Stored entries:
○ ○ ○ ○ ○

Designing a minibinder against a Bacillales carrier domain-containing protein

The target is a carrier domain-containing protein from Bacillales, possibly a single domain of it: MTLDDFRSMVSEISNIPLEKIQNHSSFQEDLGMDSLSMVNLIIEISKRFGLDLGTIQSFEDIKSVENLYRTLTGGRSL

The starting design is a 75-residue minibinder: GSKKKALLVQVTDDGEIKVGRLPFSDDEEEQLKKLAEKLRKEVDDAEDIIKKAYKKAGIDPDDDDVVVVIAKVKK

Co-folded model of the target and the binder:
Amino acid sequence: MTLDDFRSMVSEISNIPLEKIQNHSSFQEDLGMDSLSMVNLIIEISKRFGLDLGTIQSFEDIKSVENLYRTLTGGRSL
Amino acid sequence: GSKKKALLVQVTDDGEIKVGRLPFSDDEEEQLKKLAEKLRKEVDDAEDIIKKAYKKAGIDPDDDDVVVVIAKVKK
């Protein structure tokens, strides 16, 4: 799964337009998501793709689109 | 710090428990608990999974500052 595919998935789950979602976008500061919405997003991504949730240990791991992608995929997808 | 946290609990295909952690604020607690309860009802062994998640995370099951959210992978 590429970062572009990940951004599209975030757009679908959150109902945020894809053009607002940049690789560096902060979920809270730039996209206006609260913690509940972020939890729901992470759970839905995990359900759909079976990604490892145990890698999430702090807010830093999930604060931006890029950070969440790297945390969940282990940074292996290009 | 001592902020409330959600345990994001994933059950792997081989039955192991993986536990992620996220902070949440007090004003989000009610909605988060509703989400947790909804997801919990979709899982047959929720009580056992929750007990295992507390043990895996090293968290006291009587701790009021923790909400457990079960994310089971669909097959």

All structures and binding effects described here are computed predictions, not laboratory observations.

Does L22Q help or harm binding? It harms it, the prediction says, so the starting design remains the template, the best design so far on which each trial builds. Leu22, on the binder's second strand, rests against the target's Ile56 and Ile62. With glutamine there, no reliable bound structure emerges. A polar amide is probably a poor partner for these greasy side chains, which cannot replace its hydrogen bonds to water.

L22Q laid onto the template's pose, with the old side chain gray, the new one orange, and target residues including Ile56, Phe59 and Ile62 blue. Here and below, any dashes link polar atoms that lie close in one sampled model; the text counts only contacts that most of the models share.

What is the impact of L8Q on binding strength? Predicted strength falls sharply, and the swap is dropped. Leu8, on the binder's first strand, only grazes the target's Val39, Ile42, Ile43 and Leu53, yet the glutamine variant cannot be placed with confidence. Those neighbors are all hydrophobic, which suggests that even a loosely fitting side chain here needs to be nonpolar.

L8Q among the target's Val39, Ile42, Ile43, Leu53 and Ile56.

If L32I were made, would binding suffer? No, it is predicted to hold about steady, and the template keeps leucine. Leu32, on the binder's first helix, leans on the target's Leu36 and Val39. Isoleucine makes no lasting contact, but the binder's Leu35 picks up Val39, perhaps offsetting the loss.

○ ○ ○ ○ ○

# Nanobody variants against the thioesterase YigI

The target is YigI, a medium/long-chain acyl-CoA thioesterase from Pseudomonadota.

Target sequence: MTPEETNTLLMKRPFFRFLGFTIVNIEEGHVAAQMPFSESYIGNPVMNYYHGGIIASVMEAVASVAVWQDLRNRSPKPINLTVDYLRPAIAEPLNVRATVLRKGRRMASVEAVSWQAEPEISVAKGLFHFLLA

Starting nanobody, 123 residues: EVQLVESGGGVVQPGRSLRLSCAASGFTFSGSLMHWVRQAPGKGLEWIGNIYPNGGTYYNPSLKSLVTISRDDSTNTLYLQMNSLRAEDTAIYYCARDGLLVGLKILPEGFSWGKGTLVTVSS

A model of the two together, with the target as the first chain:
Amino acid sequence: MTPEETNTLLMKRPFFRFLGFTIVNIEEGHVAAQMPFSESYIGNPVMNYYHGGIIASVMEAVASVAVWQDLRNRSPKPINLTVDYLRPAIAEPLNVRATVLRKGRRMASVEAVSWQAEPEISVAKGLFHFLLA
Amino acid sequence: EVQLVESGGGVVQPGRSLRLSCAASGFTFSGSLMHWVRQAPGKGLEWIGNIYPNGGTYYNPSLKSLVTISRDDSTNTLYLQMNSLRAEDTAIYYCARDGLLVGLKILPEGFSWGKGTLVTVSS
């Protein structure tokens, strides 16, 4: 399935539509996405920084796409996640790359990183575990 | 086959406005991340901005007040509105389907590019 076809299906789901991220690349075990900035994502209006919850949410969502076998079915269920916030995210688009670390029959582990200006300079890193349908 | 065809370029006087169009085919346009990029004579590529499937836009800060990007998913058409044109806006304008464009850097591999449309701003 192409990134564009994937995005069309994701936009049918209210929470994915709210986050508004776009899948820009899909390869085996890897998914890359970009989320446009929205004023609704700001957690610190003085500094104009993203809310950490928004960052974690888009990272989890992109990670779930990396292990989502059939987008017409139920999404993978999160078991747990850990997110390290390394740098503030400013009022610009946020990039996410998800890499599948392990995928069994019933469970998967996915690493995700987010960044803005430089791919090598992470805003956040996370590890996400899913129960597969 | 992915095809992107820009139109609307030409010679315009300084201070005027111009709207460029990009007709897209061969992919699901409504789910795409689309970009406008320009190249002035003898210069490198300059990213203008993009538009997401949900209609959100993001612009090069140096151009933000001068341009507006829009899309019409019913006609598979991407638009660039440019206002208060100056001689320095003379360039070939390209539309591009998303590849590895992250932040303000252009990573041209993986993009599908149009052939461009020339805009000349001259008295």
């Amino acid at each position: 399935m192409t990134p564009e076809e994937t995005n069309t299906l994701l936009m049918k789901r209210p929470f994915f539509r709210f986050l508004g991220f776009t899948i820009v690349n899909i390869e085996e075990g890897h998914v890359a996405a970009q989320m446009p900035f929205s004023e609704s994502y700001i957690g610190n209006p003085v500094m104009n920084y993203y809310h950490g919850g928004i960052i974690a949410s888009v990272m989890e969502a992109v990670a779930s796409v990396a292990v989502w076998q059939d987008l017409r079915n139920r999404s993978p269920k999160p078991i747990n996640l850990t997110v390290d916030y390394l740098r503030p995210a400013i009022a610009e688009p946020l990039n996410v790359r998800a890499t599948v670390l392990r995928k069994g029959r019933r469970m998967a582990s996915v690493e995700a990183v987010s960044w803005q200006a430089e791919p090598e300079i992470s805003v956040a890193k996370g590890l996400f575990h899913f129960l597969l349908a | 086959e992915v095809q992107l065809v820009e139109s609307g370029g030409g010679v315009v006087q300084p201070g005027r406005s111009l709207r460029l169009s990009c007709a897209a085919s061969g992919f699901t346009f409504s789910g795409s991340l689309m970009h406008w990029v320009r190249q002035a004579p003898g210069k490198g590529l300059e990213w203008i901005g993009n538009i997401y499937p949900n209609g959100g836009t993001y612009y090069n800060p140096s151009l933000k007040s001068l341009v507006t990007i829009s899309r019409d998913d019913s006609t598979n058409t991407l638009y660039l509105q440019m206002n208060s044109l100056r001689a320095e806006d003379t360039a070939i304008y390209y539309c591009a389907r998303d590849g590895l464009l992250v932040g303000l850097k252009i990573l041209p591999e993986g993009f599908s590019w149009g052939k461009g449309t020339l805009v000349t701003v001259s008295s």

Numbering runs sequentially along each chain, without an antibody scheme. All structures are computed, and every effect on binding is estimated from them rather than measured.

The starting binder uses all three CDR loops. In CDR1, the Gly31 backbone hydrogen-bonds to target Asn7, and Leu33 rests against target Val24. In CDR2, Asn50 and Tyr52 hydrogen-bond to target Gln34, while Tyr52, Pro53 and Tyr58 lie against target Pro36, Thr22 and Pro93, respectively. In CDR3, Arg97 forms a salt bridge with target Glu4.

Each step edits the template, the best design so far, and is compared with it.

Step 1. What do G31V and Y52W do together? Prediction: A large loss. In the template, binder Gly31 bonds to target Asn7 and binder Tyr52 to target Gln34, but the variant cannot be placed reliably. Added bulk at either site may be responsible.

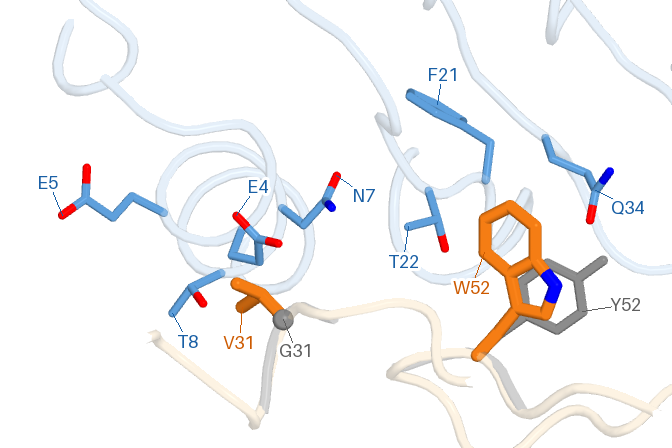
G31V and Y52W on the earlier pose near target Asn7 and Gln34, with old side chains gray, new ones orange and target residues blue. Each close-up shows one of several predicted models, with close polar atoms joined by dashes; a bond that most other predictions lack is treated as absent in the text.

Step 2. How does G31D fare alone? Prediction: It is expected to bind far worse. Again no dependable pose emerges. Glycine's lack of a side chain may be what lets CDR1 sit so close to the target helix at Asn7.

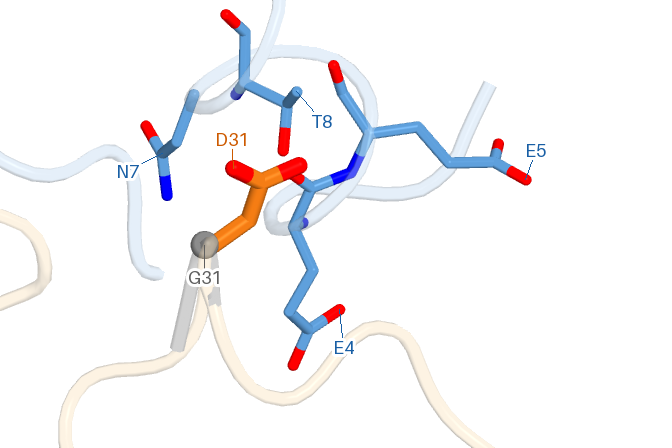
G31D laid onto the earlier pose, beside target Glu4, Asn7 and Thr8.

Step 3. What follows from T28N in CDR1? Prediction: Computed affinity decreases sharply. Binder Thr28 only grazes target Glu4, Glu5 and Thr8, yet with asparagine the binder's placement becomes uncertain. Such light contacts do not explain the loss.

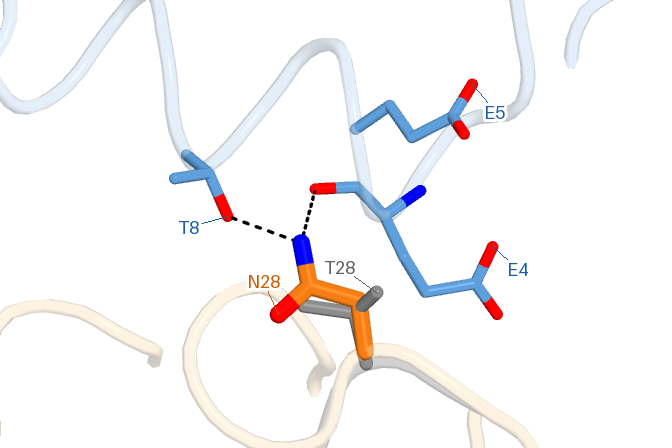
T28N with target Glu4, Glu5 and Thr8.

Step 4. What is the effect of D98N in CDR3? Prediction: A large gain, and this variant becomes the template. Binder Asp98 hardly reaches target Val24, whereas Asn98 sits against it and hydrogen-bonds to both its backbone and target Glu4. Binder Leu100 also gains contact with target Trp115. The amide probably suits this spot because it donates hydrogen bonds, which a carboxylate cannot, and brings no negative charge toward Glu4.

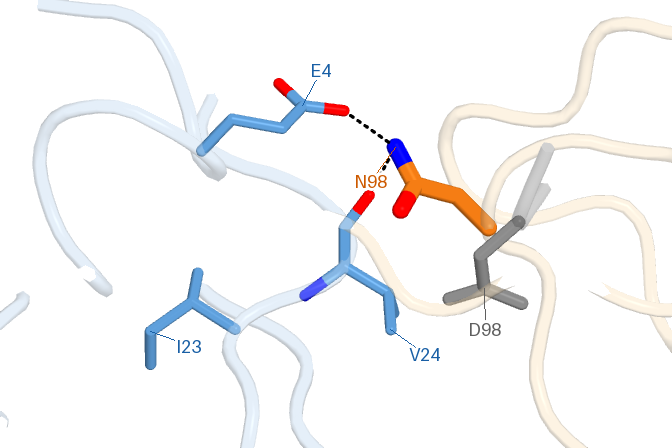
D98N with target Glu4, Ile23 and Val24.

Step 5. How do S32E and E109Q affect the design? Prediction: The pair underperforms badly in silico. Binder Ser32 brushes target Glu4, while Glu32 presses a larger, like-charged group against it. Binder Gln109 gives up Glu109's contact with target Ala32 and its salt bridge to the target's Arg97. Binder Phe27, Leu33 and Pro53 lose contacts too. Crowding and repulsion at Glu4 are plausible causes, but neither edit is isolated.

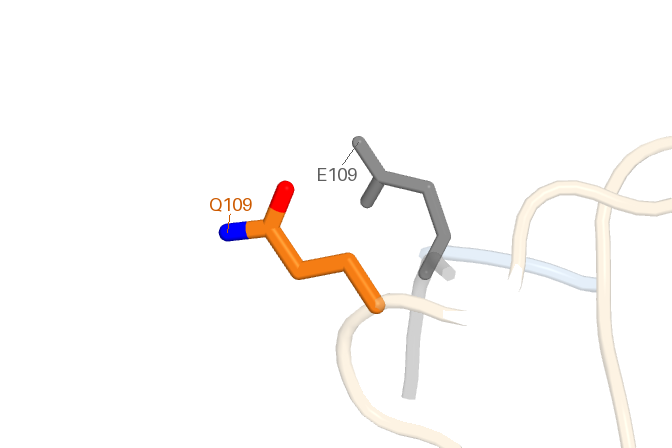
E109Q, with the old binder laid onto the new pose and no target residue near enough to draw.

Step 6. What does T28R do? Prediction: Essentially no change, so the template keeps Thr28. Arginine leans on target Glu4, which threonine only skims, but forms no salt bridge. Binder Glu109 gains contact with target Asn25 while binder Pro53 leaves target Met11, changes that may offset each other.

○ ○ ○ ○ ○

Problem description: If the string "helix" appears in a line of the entries, report the line.

Written response:
If L32I were made, would binding suffer? No, it is predicted to hold about steady, and the template keeps leucine. Leu32, on the binder's first helix, leans on the target's Leu36 and Val39. Isoleucine makes no lasting contact, but the binder's Leu35 picks up Val39, perhaps offsetting the loss.
Step 2. How does G31D fare alone? Prediction: It is expected to bind far worse. Again no dependable pose emerges. Glycine's lack of a side chain may be what lets CDR1 sit so close to the target helix at Asn7.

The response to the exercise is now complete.